Shortly after we popped out the west side of the park and set off west along the side of a small river in search of the Wenhua Park. Along the way we intended to walk down Jinli street, which is noted as being a novel street, but as far as we can tell we instead walked down streets near Jinli that were not actually Jinli. We stopped a short distance in to have lunch and were presented with our most dreaded adversary: the all chinese character menu provided by a Mandarin-only host. Luckily in Xi'an we practiced "I would like this/that" a fair bit and seem to be able to say it fairly well (at least well enough people understand) at this point. A few quick "w
ǒ xiǎng yào nà gē" + pointing at a dish someone in the restaurant was eating combos and our food was on it's way. Luckily Chinese people all seem to know how to write numbers our way so we can always get the price written down or shown on a calculator. Just down the street from the restaurand people were fishing in the river. It is important to note that pipes of what appear to be fairly raw sewage enter into this river and that it appeared the fish caught in the river were being taken home, presumably to eat.

A little further along we saw a cool pagoda in some little park that didn't seem to exist on our map.

We side-tracked north a little at a cool building that turned out to be a bar.

On a relatively fancy street heading north from the bar we saw a man vending turtles.

At this point we finally located the entrance to the
Wenhua Park, reputed to contain a Green Ram temple.
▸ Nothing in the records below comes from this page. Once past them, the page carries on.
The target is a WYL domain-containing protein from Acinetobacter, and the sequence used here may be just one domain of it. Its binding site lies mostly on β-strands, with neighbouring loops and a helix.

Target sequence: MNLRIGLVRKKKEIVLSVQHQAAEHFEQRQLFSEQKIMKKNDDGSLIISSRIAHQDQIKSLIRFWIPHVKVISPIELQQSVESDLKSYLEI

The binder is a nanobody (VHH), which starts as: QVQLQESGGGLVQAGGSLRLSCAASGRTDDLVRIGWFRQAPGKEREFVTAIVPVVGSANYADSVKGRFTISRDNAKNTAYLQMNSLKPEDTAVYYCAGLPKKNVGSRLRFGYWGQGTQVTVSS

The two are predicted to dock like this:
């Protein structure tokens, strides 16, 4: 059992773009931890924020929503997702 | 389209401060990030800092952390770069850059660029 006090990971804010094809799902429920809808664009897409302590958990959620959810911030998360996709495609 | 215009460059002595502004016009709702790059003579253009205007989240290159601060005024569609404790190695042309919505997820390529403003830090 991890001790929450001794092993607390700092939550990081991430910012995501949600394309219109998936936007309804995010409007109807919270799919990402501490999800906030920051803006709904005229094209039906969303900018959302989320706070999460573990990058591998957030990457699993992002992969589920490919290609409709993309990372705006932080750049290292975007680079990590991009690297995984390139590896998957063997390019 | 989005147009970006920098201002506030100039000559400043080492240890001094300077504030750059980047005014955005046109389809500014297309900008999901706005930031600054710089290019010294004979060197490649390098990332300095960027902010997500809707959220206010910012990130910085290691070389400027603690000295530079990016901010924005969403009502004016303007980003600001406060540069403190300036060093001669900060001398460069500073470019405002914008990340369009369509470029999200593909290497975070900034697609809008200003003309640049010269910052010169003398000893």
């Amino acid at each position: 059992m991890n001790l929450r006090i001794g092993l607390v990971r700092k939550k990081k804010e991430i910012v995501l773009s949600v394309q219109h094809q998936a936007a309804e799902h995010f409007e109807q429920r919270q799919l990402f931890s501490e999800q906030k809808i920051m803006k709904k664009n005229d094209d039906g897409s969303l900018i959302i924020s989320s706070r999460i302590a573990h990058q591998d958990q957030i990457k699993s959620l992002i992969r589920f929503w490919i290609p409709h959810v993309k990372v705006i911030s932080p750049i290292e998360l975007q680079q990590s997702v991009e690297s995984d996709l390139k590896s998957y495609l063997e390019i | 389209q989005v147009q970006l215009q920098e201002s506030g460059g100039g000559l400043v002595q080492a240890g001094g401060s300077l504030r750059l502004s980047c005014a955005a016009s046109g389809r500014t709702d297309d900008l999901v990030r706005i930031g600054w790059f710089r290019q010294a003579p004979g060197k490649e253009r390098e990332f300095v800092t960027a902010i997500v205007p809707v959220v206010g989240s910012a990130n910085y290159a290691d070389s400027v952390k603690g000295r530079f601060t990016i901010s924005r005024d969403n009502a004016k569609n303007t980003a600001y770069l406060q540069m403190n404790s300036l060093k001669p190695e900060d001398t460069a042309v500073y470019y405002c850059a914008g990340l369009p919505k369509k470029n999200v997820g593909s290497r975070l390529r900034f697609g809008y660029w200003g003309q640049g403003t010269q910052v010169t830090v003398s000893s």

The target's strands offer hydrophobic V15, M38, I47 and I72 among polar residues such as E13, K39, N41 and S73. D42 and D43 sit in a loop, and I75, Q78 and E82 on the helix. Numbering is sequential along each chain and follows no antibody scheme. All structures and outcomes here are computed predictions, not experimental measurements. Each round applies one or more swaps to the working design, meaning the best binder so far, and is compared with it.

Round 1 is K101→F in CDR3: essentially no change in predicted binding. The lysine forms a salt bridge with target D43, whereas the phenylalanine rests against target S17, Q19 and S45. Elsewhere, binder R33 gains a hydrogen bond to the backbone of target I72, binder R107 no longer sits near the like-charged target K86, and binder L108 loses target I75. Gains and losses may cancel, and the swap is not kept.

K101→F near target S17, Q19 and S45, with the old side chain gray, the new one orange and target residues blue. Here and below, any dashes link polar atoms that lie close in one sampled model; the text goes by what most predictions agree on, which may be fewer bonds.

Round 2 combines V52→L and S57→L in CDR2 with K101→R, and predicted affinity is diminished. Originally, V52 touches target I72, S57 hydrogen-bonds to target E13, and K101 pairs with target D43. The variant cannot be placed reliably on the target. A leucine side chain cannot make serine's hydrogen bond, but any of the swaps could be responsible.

The entrance was somewhat difficult to locate as it was reduced to a narrow pathway through construction supplies that are probably for the future Chengdu subway.

The temple was quite nice, with all your standard issue temple gear.

After the temple we decided to try to find Grandma's, a western restaurant reputed to be quite good. We got a taxi and after a rather confused conversation managed to convince the driver to take us to the big X we'd drawn on the map. We got off at the rather large intersection and immediately noticed a large number of people underneath playing mahjong!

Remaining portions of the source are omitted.